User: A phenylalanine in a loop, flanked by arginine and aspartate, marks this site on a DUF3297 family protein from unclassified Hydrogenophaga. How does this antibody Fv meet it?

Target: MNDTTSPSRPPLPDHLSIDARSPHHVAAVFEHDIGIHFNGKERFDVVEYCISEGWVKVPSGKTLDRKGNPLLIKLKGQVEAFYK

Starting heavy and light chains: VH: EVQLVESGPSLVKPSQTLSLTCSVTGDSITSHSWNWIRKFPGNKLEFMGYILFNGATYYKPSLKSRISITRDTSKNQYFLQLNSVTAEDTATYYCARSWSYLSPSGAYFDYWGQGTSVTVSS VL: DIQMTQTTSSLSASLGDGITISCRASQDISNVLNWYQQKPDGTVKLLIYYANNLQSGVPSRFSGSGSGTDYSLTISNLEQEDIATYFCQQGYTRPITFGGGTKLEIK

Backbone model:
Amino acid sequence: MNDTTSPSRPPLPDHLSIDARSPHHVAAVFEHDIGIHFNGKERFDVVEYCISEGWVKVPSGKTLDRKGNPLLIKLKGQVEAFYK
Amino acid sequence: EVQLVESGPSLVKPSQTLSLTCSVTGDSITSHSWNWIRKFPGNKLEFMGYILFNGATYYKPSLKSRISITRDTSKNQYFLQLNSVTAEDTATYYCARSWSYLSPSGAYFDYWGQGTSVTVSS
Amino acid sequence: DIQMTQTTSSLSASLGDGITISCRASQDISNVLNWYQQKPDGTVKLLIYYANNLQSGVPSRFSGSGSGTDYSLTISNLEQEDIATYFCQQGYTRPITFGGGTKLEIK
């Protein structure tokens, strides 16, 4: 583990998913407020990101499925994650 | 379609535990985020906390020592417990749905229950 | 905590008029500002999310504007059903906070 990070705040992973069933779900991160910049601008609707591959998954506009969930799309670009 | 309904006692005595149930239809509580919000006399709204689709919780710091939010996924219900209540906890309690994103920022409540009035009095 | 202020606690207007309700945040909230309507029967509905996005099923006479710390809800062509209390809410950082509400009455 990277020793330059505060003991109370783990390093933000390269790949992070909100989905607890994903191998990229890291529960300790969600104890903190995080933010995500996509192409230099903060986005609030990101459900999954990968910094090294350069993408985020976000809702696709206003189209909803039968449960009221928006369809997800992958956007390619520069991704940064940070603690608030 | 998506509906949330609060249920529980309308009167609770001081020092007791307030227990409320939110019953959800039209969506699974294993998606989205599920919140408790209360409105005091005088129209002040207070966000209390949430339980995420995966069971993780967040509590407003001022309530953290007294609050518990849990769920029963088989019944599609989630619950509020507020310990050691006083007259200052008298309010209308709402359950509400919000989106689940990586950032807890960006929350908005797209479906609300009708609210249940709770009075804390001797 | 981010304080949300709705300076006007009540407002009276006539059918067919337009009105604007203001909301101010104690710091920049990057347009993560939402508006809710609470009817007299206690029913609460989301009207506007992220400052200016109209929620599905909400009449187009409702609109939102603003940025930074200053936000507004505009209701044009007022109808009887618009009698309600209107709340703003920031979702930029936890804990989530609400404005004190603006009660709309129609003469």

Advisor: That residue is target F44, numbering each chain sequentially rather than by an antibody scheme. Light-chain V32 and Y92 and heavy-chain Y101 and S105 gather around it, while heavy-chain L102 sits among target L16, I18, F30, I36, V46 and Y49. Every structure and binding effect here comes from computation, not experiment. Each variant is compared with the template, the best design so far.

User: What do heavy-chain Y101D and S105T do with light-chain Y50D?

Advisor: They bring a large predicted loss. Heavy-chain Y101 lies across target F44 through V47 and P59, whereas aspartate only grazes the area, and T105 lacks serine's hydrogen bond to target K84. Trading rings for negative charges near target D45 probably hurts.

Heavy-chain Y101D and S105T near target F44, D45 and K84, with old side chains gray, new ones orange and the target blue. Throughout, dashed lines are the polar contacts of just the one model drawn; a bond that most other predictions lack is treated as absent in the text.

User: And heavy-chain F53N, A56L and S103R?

= To do =
The entries above must each be repeated exactly.

= Response to this exercise =
User: A phenylalanine in a loop, flanked by arginine and aspartate, marks this site on a DUF3297 family protein from unclassified Hydrogenophaga. How does this antibody Fv meet it?

Target: MNDTTSPSRPPLPDHLSIDARSPHHVAAVFEHDIGIHFNGKERFDVVEYCISEGWVKVPSGKTLDRKGNPLLIKLKGQVEAFYK

Starting heavy and light chains: VH: EVQLVESGPSLVKPSQTLSLTCSVTGDSITSHSWNWIRKFPGNKLEFMGYILFNGATYYKPSLKSRISITRDTSKNQYFLQLNSVTAEDTATYYCARSWSYLSPSGAYFDYWGQGTSVTVSS VL: DIQMTQTTSSLSASLGDGITISCRASQDISNVLNWYQQKPDGTVKLLIYYANNLQSGVPSRFSGSGSGTDYSLTISNLEQEDIATYFCQQGYTRPITFGGGTKLEIK

Backbone model:
Amino acid sequence: MNDTTSPSRPPLPDHLSIDARSPHHVAAVFEHDIGIHFNGKERFDVVEYCISEGWVKVPSGKTLDRKGNPLLIKLKGQVEAFYK
Amino acid sequence: EVQLVESGPSLVKPSQTLSLTCSVTGDSITSHSWNWIRKFPGNKLEFMGYILFNGATYYKPSLKSRISITRDTSKNQYFLQLNSVTAEDTATYYCARSWSYLSPSGAYFDYWGQGTSVTVSS
Amino acid sequence: DIQMTQTTSSLSASLGDGITISCRASQDISNVLNWYQQKPDGTVKLLIYYANNLQSGVPSRFSGSGSGTDYSLTISNLEQEDIATYFCQQGYTRPITFGGGTKLEIK
């Protein structure tokens, strides 16, 4: 583990998913407020990101499925994650 | 379609535990985020906390020592417990749905229950 | 905590008029500002999310504007059903906070 990070705040992973069933779900991160910049601008609707591959998954506009969930799309670009 | 309904006692005595149930239809509580919000006399709204689709919780710091939010996924219900209540906890309690994103920022409540009035009095 | 202020606690207007309700945040909230309507029967509905996005099923006479710390809800062509209390809410950082509400009455 990277020793330059505060003991109370783990390093933000390269790949992070909100989905607890994903191998990229890291529960300790969600104890903190995080933010995500996509192409230099903060986005609030990101459900999954990968910094090294350069993408985020976000809702696709206003189209909803039968449960009221928006369809997800992958956007390619520069991704940064940070603690608030 | 998506509906949330609060249920529980309308009167609770001081020092007791307030227990409320939110019953959800039209969506699974294993998606989205599920919140408790209360409105005091005088129209002040207070966000209390949430339980995420995966069971993780967040509590407003001022309530953290007294609050518990849990769920029963088989019944599609989630619950509020507020310990050691006083007259200052008298309010209308709402359950509400919000989106689940990586950032807890960006929350908005797209479906609300009708609210249940709770009075804390001797 | 981010304080949300709705300076006007009540407002009276006539059918067919337009009105604007203001909301101010104690710091920049990057347009993560939402508006809710609470009817007299206690029913609460989301009207506007992220400052200016109209929620599905909400009449187009409702609109939102603003940025930074200053936000507004505009209701044009007022109808009887618009009698309600209107709340703003920031979702930029936890804990989530609400404005004190603006009660709309129609003469």

Advisor: That residue is target F44, numbering each chain sequentially rather than by an antibody scheme. Light-chain V32 and Y92 and heavy-chain Y101 and S105 gather around it, while heavy-chain L102 sits among target L16, I18, F30, I36, V46 and Y49. Every structure and binding effect here comes from computation, not experiment. Each variant is compared with the template, the best design so far.

User: What do heavy-chain Y101D and S105T do with light-chain Y50D?

Advisor: They bring a large predicted loss. Heavy-chain Y101 lies across target F44 through V47 and P59, whereas aspartate only grazes the area, and T105 lacks serine's hydrogen bond to target K84. Trading rings for negative charges near target D45 probably hurts.

Heavy-chain Y101D and S105T near target F44, D45 and K84, with old side chains gray, new ones orange and the target blue. Throughout, dashed lines are the polar contacts of just the one model drawn; a bond that most other predictions lack is treated as absent in the text.

User: And heavy-chain F53N, A56L and S103R?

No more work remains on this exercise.